Traditional MC as a rite of passage into manhood is not intended for HIV prevention and certain aspects of it (such as sexual intercourse shortly after circumcision and before complete wound-healing) could undermine the potential benefits of circumcision for HIV prevention or even increase HIV risk. This study also highlights the practice of one knife being used to circumcise several men, a practice that is of serious concern in relation to transmission of HIV and other blood-borne infections [34]. Studies show that some traditionally circumcised men believe that circumcision provides complete protection [35]. This presents serious HIV prevention implications given that risk compensation post-circumcision – the tendency to engage in high risk behaviours due to a belief that circumcision offers complete protection against HIV acquisition is not addressed in traditional circumcision [16, 36]. In addition, prolonged wound healing which increases the risk of HIV infection is more prevalent among traditionally circumcised men than men circumcised through other forms of circumcision [16]. Our findings show that having sexual intercourse before wound healing and under the influence of peers were risk factors for HIV infection.

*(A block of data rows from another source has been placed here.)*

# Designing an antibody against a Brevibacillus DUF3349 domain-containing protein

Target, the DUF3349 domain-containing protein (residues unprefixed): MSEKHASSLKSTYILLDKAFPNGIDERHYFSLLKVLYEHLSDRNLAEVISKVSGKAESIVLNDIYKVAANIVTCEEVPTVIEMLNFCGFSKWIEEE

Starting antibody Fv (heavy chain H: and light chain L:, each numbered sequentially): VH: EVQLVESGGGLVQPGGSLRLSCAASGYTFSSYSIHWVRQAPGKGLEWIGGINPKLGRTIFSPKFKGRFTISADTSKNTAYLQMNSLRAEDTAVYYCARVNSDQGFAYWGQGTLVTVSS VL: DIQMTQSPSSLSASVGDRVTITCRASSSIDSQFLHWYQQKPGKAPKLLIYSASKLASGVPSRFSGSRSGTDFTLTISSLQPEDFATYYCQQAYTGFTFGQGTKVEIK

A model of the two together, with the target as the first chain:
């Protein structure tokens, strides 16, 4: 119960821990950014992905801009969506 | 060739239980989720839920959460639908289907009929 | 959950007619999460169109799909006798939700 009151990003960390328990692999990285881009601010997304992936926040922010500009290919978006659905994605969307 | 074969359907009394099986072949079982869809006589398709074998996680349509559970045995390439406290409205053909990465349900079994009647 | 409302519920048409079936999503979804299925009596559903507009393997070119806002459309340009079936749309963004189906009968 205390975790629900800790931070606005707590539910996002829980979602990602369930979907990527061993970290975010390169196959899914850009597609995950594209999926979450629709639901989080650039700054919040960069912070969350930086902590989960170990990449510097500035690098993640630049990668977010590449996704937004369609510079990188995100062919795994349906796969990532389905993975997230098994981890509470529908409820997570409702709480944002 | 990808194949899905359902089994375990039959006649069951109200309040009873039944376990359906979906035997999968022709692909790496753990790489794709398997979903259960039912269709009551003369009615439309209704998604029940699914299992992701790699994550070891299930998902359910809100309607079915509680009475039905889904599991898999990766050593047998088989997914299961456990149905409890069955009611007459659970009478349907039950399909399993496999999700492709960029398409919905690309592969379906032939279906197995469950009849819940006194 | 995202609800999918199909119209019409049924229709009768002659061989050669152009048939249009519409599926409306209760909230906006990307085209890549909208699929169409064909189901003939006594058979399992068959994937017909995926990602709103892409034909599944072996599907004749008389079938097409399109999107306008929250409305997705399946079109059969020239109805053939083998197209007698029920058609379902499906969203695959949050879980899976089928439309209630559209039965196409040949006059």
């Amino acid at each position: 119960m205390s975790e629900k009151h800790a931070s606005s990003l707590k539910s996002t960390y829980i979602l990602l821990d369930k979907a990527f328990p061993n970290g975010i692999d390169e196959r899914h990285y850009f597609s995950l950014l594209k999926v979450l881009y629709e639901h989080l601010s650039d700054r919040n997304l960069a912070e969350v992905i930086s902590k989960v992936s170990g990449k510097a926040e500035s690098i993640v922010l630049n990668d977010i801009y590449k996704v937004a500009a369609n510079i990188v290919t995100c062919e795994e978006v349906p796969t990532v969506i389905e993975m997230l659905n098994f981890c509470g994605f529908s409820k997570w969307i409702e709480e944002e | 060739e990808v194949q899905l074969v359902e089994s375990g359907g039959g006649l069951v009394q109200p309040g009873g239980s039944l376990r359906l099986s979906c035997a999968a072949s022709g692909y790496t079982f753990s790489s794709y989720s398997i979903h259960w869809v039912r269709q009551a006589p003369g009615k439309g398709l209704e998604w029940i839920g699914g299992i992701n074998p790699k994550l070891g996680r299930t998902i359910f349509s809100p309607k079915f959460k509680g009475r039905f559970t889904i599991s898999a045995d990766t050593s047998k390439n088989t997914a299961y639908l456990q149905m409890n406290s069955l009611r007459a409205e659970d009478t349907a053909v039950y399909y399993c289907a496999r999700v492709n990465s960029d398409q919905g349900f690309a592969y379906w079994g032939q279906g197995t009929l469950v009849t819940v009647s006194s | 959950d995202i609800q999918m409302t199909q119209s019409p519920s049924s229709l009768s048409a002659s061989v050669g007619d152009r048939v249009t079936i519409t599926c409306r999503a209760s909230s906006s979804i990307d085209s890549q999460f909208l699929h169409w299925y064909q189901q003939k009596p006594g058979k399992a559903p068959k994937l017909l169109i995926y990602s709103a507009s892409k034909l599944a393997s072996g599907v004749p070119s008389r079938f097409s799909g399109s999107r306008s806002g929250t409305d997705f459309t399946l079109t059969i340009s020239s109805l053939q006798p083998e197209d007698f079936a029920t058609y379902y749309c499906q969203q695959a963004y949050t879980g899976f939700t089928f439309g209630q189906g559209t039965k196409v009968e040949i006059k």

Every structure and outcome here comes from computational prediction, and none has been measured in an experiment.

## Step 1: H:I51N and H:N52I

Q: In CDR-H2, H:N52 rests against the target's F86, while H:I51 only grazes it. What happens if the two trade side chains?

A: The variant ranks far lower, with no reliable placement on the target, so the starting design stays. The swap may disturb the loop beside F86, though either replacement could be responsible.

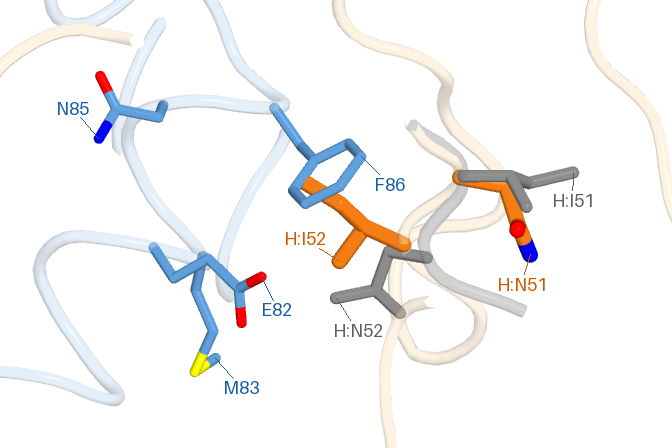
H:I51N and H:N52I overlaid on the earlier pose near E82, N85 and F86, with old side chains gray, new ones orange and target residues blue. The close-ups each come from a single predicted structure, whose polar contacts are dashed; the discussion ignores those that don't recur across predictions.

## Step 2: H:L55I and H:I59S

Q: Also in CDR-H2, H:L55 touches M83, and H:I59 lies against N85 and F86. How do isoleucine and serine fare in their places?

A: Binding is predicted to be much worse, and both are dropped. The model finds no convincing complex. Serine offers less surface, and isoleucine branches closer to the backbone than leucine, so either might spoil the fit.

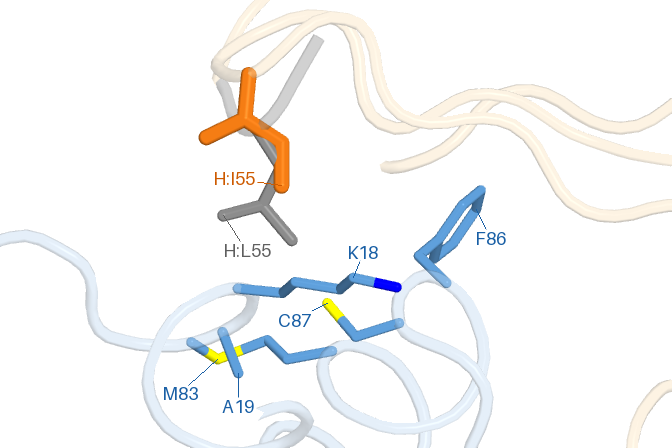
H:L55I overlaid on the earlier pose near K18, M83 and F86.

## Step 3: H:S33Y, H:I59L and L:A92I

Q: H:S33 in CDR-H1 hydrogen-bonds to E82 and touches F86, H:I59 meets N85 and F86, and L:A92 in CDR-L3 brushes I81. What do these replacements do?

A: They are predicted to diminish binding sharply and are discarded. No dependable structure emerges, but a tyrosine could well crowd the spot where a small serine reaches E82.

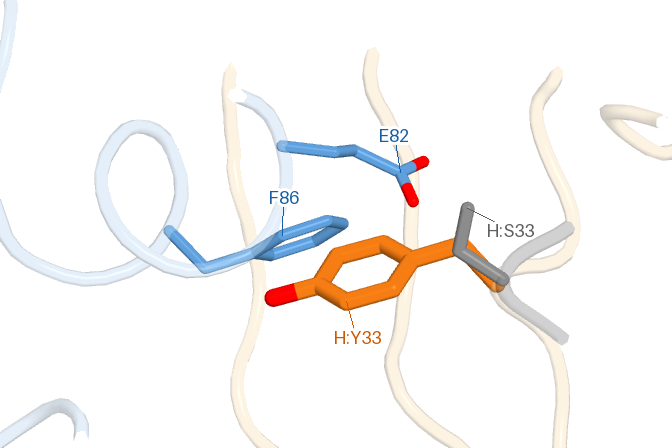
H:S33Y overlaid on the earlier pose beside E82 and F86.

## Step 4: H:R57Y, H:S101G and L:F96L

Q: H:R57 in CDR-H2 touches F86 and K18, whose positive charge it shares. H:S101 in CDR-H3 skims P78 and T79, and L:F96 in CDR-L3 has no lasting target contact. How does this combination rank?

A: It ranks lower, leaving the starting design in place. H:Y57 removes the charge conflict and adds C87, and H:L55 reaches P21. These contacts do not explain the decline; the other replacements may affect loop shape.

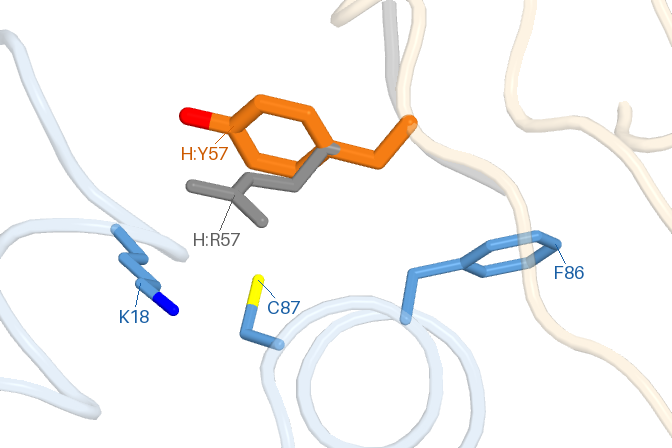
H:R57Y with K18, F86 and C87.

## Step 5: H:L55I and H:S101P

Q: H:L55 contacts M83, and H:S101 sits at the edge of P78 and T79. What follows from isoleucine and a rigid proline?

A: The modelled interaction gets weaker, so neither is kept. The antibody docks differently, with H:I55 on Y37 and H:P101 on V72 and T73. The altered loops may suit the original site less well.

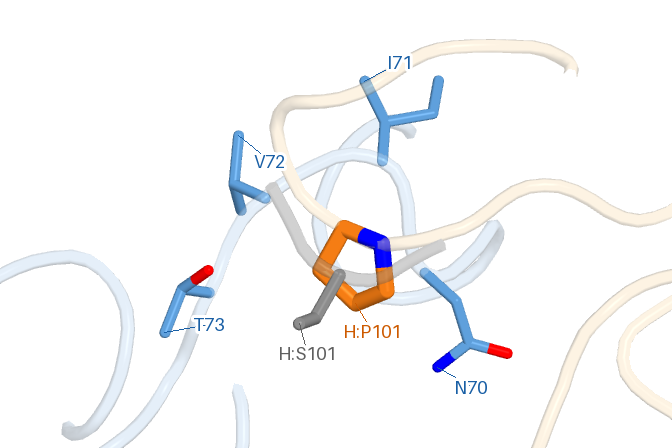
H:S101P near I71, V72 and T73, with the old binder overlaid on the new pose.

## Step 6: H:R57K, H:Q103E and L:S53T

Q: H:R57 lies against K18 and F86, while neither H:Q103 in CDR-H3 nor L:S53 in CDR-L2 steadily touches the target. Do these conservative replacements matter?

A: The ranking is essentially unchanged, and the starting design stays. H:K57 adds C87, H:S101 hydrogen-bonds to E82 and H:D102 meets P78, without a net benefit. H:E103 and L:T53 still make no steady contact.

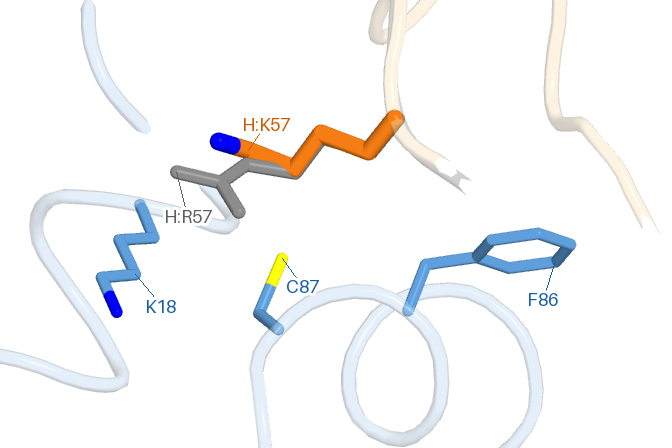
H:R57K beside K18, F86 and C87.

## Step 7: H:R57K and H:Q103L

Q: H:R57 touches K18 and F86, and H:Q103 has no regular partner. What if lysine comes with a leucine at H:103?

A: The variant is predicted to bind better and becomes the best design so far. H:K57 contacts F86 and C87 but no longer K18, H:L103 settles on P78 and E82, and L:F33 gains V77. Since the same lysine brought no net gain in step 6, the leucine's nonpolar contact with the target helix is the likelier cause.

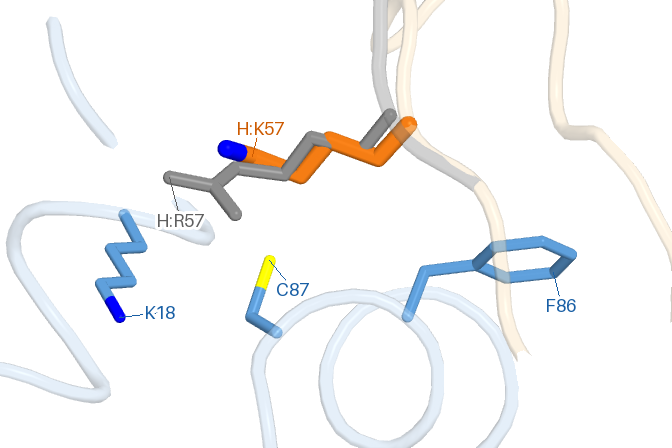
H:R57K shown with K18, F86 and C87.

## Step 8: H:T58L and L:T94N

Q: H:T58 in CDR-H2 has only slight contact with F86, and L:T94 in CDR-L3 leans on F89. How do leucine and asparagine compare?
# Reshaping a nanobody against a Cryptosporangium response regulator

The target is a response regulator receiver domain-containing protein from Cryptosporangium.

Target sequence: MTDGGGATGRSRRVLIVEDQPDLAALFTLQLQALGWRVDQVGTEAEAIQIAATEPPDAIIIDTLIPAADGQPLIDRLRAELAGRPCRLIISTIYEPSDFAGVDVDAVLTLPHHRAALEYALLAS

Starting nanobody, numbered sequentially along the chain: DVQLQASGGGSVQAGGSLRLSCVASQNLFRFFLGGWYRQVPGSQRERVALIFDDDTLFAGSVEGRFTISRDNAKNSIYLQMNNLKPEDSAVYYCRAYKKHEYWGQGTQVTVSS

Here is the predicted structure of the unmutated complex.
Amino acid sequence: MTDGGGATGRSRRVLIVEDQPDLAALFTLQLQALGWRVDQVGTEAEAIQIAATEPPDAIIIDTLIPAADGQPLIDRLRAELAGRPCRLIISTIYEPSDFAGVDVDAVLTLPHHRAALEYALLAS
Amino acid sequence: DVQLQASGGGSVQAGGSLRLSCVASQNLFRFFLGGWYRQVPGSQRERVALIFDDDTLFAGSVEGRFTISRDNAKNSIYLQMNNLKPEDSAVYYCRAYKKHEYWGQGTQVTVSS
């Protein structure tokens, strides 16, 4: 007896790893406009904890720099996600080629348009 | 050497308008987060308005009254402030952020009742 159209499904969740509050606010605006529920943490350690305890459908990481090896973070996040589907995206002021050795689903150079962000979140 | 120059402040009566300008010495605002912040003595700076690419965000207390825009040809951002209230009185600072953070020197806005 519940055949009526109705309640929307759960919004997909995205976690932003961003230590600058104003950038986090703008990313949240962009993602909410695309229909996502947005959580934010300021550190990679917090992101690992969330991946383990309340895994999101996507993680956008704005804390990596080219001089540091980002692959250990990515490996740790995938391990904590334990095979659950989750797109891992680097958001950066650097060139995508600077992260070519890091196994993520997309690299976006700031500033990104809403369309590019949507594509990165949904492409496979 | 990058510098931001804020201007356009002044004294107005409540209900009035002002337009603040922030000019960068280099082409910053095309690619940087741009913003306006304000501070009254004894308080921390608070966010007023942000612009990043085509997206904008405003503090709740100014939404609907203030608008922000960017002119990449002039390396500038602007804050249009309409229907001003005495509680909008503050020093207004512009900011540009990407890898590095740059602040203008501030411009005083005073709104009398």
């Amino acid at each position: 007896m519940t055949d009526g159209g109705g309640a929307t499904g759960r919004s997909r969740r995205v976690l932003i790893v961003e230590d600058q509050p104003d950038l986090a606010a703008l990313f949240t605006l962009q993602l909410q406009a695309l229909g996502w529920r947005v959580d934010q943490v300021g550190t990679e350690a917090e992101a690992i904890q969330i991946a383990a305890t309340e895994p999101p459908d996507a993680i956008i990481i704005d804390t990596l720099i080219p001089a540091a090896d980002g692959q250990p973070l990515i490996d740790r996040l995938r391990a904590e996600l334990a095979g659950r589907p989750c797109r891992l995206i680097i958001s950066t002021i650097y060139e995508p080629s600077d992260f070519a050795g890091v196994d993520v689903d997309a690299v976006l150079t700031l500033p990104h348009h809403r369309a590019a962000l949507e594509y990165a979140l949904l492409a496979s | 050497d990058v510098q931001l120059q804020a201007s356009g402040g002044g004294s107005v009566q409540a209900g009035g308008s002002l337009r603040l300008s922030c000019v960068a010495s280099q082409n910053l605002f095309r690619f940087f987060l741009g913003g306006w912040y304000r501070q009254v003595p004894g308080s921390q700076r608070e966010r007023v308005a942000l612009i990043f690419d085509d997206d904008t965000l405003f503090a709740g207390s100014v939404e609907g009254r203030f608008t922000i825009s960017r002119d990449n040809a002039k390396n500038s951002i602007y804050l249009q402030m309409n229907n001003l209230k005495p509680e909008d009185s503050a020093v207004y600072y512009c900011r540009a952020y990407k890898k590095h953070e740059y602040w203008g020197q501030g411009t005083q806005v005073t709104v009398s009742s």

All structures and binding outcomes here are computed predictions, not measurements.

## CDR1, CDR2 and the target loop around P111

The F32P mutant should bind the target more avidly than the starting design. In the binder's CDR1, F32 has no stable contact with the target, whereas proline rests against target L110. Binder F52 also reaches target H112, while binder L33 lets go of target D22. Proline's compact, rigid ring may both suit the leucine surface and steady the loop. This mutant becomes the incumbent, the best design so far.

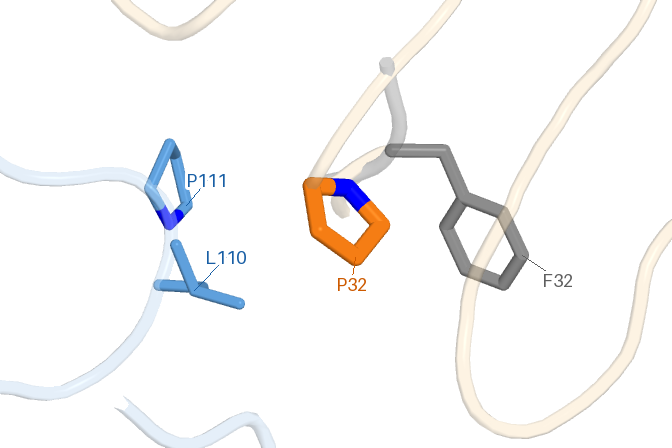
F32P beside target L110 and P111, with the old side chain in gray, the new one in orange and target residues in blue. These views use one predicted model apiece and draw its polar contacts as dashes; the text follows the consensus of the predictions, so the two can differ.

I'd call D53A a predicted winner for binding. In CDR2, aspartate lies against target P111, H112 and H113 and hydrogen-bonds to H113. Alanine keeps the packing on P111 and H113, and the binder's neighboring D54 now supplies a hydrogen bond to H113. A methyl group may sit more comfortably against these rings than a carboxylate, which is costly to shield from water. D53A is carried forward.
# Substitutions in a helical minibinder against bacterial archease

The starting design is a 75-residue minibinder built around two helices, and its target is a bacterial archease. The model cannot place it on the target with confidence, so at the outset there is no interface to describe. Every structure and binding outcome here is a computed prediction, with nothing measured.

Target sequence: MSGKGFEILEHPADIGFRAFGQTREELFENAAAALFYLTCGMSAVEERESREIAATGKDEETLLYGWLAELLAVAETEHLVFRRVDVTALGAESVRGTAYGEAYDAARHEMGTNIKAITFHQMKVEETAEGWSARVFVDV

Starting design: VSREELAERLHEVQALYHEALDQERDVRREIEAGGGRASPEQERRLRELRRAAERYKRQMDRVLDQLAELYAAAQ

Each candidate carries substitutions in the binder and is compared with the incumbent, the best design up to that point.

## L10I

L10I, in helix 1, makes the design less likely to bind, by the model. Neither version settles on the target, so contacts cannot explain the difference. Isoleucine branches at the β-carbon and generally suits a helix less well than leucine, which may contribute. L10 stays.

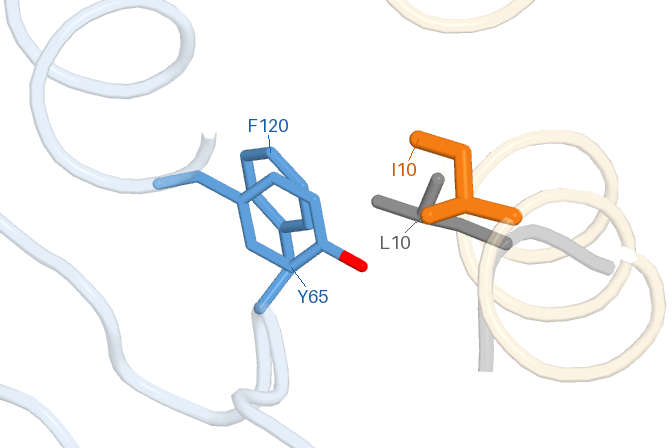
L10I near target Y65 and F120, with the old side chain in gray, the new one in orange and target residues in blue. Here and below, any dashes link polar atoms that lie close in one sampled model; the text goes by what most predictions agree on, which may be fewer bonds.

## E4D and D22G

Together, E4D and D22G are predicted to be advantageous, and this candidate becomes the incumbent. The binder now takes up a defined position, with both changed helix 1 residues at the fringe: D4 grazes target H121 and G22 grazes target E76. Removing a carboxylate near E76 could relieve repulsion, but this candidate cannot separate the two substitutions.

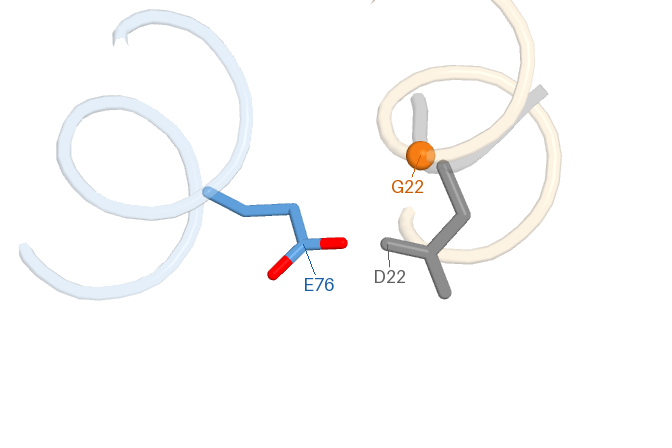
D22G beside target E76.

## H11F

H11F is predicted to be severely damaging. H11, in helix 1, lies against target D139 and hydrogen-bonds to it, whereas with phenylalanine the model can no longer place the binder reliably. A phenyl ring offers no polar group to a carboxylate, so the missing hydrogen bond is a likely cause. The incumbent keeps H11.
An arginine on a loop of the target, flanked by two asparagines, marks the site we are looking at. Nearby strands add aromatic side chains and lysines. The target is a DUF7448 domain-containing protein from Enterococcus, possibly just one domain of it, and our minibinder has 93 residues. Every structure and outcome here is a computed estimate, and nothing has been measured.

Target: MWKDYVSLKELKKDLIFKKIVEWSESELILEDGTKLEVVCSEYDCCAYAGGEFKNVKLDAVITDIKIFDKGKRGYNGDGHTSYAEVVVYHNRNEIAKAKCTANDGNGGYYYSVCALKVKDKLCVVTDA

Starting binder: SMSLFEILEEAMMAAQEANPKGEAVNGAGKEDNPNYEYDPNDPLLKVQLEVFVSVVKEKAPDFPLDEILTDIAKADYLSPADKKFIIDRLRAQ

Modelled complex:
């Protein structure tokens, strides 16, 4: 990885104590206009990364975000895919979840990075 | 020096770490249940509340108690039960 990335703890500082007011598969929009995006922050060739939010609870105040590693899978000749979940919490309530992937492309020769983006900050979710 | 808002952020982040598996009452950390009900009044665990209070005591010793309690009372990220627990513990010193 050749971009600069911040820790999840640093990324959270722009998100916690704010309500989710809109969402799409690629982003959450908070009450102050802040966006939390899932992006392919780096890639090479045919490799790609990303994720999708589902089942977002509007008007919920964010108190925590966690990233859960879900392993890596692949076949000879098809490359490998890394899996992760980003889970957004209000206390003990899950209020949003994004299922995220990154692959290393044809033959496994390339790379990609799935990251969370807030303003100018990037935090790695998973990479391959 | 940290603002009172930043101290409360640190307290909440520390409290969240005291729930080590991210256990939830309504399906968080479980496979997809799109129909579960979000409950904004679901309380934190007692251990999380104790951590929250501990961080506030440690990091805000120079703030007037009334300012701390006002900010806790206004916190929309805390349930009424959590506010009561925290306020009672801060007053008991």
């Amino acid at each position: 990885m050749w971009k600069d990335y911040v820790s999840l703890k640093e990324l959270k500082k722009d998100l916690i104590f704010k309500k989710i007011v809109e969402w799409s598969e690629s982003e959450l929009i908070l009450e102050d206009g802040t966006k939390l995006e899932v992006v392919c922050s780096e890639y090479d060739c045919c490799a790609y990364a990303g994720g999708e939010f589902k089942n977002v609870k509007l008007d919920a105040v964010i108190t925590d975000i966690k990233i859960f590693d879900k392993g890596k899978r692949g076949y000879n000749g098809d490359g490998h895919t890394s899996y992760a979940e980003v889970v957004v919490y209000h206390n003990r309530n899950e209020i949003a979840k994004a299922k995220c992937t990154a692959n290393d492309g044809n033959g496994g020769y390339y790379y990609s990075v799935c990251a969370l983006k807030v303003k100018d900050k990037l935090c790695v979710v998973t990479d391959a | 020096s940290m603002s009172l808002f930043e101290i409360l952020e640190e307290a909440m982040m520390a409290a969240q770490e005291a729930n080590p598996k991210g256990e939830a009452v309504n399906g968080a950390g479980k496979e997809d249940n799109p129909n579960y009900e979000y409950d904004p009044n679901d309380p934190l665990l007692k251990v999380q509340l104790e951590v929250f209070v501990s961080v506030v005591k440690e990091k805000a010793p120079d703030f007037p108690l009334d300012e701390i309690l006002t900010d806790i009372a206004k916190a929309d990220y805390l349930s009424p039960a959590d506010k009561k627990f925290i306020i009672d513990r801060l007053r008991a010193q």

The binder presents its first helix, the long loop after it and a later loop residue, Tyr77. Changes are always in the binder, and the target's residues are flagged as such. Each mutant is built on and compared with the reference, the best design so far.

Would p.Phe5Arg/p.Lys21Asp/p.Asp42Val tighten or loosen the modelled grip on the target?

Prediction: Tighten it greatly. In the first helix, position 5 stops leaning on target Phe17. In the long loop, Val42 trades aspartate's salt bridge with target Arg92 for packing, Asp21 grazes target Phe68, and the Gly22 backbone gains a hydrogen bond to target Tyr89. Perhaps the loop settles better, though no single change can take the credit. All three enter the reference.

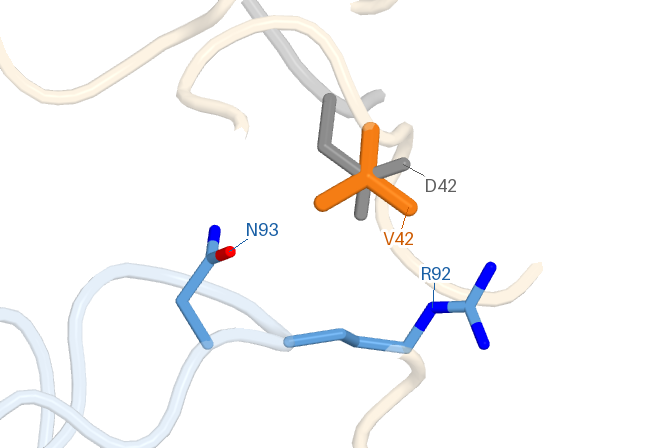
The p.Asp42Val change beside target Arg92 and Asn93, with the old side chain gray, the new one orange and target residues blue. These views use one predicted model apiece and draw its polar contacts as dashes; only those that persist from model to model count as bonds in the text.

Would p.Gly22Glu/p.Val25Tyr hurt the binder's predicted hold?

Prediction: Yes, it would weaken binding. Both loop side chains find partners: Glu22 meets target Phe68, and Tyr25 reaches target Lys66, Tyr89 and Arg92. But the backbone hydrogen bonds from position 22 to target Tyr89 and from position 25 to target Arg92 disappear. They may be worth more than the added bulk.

In this traditionally circumcising community, HIV prevalence is 4.1% compared to the national average of 7.3% [17]. In the same region, HIV prevalence has been found to be lower (3.6%) among circumcised than uncircumcised men (4.1%) [17], which indicates that traditional circumcision – the prevalent form of MC in the sub-region – could be protective against the risk of HIV infection (compared to uncircumcised men but is a risk when compared to other forms of circumcision). The level of protection of traditional circumcision could be further increased by integrating targeted risk reduction messages and counselling, including making HIV testing widely available to men circumcising traditionally. Strategies for SMC must consider how best to accommodate and make safer the traditional practices that exist in traditionally circumcising communities [37].

Study limitations

Our study has some limitations. Recall of practices before and after circumcision may not be that accurate after several years. Also, this study did not comprehensively and objectively address all potential risk factors. Some of the risk factors for HIV infection might be more prevalent among certain forms of circumcision and may explain the differences in risk by type of circumcision. However, this study was not designed to address this question, and we recommend further research on traditional circumcision related risky practices. Additionally, the study did not objectively ascertain the self-reported circumcision status through a physical examination. However, the risks identified by this study are consistent with other literature and further highlight the higher magnitude of these risks among cases.

Conclusions

Our findings show that the risk factors for HIV infection were being circumcised in adulthood and risky sexual behaviours such as resuming or having sexual intercourse before wound healing, using condoms inconsistently, and having sex under peer influence. We recommend more comprehensive risk reduction interventions that go beyond medical circumcision to be integrated into other forms of circumcision, especially the traditional circumcision.